No espaço interior que abres com as palavras mágicas
O carvalho prepara o gesto que te fará inteira."

13 agosto, 2008

Horóscopo Pagão


saturno
com passos lentos
corrige o traço
imperfeito
de deus

por entre as águas
e as serpentes
e todos os bichos
do céu e da terra
surge
imponente

de um só trago
saturno
come os filhos
come o tempo
para ser eterno

mas pã
ainda não adormeceu
e com a sua flauta
e uma gargalhada
semeia vida
pelos campos férteis

deita-se nas ervas
e sorve o sol
metade bode
calcorreia montanhas
e vales
e entrega-se
ao prazer

por isso
há prazer e solidão
luz e escuridão
na mesma e eterna dança
dos deuses
do inverno

pã e saturno
dançam com os homens
o jogo da vida e da morte
para que não nos esqueçamos
que existem
para além dos sonhos

07 agosto, 2008

Mini conto policial


O homem é um animal de hábitos, menina", disse o comissário enquanto se reclinava na cadeira. "Sente-se aqui.

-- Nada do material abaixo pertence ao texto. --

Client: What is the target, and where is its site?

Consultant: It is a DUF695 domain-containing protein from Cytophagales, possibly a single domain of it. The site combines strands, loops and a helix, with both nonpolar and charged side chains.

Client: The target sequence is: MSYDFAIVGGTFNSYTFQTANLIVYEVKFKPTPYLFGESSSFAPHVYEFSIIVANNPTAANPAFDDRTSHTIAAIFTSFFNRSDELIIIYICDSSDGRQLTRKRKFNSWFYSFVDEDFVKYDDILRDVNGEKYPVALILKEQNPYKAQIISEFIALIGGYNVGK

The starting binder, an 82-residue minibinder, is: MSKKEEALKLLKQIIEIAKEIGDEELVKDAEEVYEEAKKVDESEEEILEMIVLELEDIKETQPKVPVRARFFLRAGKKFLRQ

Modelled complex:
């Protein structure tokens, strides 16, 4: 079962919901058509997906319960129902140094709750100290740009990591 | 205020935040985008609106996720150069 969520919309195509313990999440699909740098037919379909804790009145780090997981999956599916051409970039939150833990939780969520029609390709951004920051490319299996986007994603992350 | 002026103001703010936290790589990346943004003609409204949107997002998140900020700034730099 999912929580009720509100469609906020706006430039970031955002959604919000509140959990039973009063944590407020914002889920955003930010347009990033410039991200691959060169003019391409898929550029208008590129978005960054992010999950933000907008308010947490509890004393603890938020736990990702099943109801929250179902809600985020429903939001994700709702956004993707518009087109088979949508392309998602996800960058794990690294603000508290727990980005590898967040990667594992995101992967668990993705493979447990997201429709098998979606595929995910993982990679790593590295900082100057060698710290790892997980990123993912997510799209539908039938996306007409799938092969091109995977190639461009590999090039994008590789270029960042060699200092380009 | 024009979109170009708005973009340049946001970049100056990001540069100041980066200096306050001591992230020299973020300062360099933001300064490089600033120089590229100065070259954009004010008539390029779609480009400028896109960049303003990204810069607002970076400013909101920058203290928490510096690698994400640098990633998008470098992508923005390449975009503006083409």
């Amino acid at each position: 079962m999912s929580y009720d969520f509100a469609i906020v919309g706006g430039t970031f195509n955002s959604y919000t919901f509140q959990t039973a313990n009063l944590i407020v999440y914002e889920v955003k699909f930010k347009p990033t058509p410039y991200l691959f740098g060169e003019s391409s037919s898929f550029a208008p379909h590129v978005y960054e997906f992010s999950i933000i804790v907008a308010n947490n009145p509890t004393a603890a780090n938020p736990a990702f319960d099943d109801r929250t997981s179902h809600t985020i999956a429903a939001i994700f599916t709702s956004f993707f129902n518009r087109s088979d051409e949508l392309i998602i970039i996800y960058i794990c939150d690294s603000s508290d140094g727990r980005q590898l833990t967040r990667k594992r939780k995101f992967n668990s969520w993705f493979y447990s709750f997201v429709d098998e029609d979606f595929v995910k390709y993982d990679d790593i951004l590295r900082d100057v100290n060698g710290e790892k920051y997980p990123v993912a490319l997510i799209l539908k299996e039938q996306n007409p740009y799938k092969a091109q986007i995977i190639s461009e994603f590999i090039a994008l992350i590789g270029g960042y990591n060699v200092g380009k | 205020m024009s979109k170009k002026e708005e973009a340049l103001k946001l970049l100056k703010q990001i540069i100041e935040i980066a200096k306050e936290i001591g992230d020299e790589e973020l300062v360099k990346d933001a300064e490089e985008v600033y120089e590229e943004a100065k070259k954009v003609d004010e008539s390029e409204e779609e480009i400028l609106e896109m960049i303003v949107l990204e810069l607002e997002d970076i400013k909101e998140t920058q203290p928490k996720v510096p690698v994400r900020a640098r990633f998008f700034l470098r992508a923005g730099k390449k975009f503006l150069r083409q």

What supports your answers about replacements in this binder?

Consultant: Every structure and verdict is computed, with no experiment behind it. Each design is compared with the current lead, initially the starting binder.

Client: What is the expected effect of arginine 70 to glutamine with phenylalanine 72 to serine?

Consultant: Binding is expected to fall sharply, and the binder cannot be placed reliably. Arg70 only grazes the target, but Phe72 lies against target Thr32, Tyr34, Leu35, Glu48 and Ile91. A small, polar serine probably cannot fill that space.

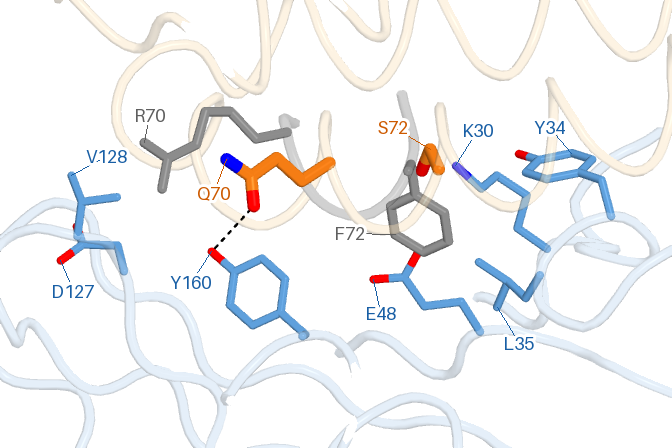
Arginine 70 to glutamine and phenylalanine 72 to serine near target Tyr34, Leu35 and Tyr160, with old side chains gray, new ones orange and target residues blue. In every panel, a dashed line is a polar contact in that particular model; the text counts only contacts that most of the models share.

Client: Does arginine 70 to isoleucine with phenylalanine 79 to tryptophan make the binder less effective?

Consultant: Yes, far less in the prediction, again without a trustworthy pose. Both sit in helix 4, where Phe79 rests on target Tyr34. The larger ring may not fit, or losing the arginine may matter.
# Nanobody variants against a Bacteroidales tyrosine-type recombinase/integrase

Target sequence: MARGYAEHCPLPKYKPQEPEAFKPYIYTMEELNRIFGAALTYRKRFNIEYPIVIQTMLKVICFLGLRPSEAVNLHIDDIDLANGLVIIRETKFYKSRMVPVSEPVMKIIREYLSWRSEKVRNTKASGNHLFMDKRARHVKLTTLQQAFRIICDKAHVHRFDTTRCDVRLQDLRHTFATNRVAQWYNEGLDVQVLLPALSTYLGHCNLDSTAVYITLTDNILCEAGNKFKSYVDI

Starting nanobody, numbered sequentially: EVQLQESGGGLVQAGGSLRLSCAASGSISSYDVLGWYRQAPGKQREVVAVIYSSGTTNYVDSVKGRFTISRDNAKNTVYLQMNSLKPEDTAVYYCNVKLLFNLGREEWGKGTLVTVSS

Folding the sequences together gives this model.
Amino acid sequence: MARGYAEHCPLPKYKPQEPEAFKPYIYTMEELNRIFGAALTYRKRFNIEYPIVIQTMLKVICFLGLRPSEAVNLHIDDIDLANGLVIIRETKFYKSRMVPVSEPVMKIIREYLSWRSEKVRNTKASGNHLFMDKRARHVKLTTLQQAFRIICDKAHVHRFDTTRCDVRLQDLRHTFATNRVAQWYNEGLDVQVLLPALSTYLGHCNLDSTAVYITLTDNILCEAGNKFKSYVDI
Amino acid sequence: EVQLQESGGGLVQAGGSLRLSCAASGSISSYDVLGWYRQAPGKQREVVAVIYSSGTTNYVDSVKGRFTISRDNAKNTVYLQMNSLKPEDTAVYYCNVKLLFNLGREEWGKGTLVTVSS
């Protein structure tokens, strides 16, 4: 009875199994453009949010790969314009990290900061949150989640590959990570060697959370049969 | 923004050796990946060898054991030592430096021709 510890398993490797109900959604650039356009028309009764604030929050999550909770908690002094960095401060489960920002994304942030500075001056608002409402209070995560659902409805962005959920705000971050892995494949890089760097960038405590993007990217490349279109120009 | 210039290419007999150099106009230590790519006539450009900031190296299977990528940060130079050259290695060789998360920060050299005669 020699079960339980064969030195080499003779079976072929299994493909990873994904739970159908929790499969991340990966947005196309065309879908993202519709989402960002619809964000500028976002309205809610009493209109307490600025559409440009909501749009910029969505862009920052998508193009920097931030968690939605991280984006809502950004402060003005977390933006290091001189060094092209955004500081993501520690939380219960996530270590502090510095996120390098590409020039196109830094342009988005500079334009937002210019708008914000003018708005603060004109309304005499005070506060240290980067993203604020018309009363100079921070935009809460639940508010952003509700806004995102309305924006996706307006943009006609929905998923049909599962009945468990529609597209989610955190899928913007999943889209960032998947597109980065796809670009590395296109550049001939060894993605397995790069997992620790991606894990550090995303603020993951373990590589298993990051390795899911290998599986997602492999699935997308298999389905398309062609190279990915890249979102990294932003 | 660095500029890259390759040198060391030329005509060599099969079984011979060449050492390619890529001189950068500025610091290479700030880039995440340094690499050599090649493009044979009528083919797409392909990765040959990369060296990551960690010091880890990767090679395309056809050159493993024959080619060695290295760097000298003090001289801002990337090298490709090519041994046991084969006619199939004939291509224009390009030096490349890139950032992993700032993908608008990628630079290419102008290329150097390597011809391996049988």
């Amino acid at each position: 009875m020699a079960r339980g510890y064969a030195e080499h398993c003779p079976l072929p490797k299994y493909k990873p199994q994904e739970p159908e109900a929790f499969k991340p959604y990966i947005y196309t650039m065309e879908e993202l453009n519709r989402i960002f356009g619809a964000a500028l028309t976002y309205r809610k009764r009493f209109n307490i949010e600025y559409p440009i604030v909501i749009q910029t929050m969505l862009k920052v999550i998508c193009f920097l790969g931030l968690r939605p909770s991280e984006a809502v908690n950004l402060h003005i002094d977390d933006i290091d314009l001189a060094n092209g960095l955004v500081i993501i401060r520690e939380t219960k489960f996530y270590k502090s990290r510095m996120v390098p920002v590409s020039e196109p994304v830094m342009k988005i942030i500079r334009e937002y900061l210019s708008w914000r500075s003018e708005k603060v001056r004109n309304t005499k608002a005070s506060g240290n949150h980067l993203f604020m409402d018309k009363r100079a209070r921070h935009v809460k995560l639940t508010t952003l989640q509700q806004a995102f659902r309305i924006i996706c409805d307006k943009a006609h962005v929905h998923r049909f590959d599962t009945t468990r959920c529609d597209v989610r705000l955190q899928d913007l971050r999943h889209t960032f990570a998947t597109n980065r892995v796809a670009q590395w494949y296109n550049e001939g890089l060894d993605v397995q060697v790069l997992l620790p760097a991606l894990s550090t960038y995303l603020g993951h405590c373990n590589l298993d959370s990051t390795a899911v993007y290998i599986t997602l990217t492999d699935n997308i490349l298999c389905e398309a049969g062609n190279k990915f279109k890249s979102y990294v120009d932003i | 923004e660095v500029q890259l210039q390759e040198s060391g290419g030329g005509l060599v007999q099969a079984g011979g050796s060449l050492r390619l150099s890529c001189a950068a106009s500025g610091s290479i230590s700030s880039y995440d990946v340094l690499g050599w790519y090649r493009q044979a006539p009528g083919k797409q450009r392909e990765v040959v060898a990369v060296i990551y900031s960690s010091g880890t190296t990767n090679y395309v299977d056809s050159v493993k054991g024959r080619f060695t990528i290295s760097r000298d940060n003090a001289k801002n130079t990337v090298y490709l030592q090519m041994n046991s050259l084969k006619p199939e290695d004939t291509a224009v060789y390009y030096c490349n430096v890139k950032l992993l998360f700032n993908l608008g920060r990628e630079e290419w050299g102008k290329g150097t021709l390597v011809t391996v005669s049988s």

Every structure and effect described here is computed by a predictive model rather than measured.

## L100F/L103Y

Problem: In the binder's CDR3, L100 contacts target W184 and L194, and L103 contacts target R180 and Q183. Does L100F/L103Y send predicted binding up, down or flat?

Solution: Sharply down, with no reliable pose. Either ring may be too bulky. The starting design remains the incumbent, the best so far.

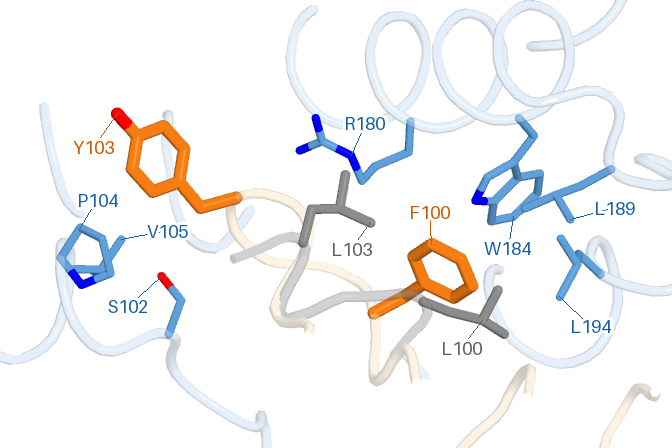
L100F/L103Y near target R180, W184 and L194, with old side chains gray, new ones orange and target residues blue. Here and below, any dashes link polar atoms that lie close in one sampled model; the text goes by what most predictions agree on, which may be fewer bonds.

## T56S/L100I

Então? Percebe a diferença?" A diferença era uma pequena ventoinha de mesa que girava ar fresco para a cara vermelha do homem, que limpava o suor de 2 em 2 minutos. "Tenho só umas perguntas a fazer-lhe. É rápido". As mãos gordas esgravatavam qualquer coisa numa das gavetas. "Agora não Costa, estou ocupado", deu como resposta a um polícia fardado que o esperava à porta da sala. "Aqui está". Olhou para o papel, primeiro colocando-o muito perto dos olhos, depois muito longe, retirou uns óculos não se sabe de onde e colocou-os no nariz. Analisou minuciosamente o papel. Depois olhou para o ecrã do computador e para o papel e bateu pesadamente com os dedos nas teclas. "A password" disse "nunca me lembro da password". Olhou para a rapariga e para o ecrã alternadamente enquanto murmurava "hum hum", "sim senhor" e limpava com um lenço as pequenas gotas de suor que lhe escorriam da testa. Por fim fitou a rapariga por cima dos óculos, fez uma pausa e perguntou-lhe "a menina sabe porque é que está aqui?"